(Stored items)

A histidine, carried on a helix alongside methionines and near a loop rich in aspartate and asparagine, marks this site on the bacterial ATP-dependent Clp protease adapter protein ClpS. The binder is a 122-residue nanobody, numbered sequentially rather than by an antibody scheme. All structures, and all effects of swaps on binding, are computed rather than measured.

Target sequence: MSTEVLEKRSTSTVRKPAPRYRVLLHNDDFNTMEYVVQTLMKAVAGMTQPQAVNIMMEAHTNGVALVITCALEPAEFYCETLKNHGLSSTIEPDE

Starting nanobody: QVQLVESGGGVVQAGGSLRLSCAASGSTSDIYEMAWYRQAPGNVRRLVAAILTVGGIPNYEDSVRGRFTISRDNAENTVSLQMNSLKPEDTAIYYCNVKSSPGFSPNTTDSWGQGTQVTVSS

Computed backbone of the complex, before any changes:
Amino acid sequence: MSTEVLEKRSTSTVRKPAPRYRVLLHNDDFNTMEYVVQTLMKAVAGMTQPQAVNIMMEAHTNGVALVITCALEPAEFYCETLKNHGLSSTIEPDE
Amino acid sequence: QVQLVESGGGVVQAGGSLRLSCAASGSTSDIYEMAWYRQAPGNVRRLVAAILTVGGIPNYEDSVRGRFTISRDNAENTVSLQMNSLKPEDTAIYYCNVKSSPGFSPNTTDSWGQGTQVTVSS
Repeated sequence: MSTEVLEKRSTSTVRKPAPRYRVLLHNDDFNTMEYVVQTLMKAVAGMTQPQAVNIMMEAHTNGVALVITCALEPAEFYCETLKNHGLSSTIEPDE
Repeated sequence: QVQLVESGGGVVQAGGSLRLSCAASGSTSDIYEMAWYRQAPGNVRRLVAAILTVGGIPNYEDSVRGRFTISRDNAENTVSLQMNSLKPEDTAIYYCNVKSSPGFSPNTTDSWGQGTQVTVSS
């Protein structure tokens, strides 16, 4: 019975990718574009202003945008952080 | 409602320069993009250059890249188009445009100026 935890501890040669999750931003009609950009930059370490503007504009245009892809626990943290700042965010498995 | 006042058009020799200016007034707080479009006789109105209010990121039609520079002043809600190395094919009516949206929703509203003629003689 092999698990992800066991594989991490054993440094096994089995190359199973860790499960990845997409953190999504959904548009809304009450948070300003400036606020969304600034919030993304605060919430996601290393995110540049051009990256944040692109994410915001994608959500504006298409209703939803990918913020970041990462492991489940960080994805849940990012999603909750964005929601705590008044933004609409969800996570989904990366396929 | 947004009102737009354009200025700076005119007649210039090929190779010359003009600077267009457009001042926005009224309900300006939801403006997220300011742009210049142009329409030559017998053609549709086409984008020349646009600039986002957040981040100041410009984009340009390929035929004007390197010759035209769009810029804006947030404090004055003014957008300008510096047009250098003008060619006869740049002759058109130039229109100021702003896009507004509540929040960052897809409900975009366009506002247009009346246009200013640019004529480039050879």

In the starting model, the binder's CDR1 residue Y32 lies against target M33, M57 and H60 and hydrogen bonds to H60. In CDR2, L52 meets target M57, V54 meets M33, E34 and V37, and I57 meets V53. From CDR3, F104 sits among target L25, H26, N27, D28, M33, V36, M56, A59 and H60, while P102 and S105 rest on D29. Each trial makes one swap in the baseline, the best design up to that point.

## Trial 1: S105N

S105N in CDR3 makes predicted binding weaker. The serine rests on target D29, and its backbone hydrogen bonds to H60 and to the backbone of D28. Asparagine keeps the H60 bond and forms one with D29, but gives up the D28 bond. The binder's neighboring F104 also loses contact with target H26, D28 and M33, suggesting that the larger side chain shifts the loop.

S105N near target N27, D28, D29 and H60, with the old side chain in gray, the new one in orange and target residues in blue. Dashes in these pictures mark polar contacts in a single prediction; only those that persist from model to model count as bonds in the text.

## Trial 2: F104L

# What you have to do
Print all the records precisely.

# Task answer
A histidine, carried on a helix alongside methionines and near a loop rich in aspartate and asparagine, marks this site on the bacterial ATP-dependent Clp protease adapter protein ClpS. The binder is a 122-residue nanobody, numbered sequentially rather than by an antibody scheme. All structures, and all effects of swaps on binding, are computed rather than measured.

Target sequence: MSTEVLEKRSTSTVRKPAPRYRVLLHNDDFNTMEYVVQTLMKAVAGMTQPQAVNIMMEAHTNGVALVITCALEPAEFYCETLKNHGLSSTIEPDE

Starting nanobody: QVQLVESGGGVVQAGGSLRLSCAASGSTSDIYEMAWYRQAPGNVRRLVAAILTVGGIPNYEDSVRGRFTISRDNAENTVSLQMNSLKPEDTAIYYCNVKSSPGFSPNTTDSWGQGTQVTVSS

Computed backbone of the complex, before any changes:
Amino acid sequence: MSTEVLEKRSTSTVRKPAPRYRVLLHNDDFNTMEYVVQTLMKAVAGMTQPQAVNIMMEAHTNGVALVITCALEPAEFYCETLKNHGLSSTIEPDE
Amino acid sequence: QVQLVESGGGVVQAGGSLRLSCAASGSTSDIYEMAWYRQAPGNVRRLVAAILTVGGIPNYEDSVRGRFTISRDNAENTVSLQMNSLKPEDTAIYYCNVKSSPGFSPNTTDSWGQGTQVTVSS
Repeated sequence: MSTEVLEKRSTSTVRKPAPRYRVLLHNDDFNTMEYVVQTLMKAVAGMTQPQAVNIMMEAHTNGVALVITCALEPAEFYCETLKNHGLSSTIEPDE
Repeated sequence: QVQLVESGGGVVQAGGSLRLSCAASGSTSDIYEMAWYRQAPGNVRRLVAAILTVGGIPNYEDSVRGRFTISRDNAENTVSLQMNSLKPEDTAIYYCNVKSSPGFSPNTTDSWGQGTQVTVSS
């Protein structure tokens, strides 16, 4: 019975990718574009202003945008952080 | 409602320069993009250059890249188009445009100026 935890501890040669999750931003009609950009930059370490503007504009245009892809626990943290700042965010498995 | 006042058009020799200016007034707080479009006789109105209010990121039609520079002043809600190395094919009516949206929703509203003629003689 092999698990992800066991594989991490054993440094096994089995190359199973860790499960990845997409953190999504959904548009809304009450948070300003400036606020969304600034919030993304605060919430996601290393995110540049051009990256944040692109994410915001994608959500504006298409209703939803990918913020970041990462492991489940960080994805849940990012999603909750964005929601705590008044933004609409969800996570989904990366396929 | 947004009102737009354009200025700076005119007649210039090929190779010359003009600077267009457009001042926005009224309900300006939801403006997220300011742009210049142009329409030559017998053609549709086409984008020349646009600039986002957040981040100041410009984009340009390929035929004007390197010759035209769009810029804006947030404090004055003014957008300008510096047009250098003008060619006869740049002759058109130039229109100021702003896009507004509540929040960052897809409900975009366009506002247009009346246009200013640019004529480039050879």

In the starting model, the binder's CDR1 residue Y32 lies against target M33, M57 and H60 and hydrogen bonds to H60. In CDR2, L52 meets target M57, V54 meets M33, E34 and V37, and I57 meets V53. From CDR3, F104 sits among target L25, H26, N27, D28, M33, V36, M56, A59 and H60, while P102 and S105 rest on D29. Each trial makes one swap in the baseline, the best design up to that point.

## Trial 1: S105N

S105N in CDR3 makes predicted binding weaker. The serine rests on target D29, and its backbone hydrogen bonds to H60 and to the backbone of D28. Asparagine keeps the H60 bond and forms one with D29, but gives up the D28 bond. The binder's neighboring F104 also loses contact with target H26, D28 and M33, suggesting that the larger side chain shifts the loop.

S105N near target N27, D28, D29 and H60, with the old side chain in gray, the new one in orange and target residues in blue. Dashes in these pictures mark polar contacts in a single prediction; only those that persist from model to model count as bonds in the text.

## Trial 2: F104L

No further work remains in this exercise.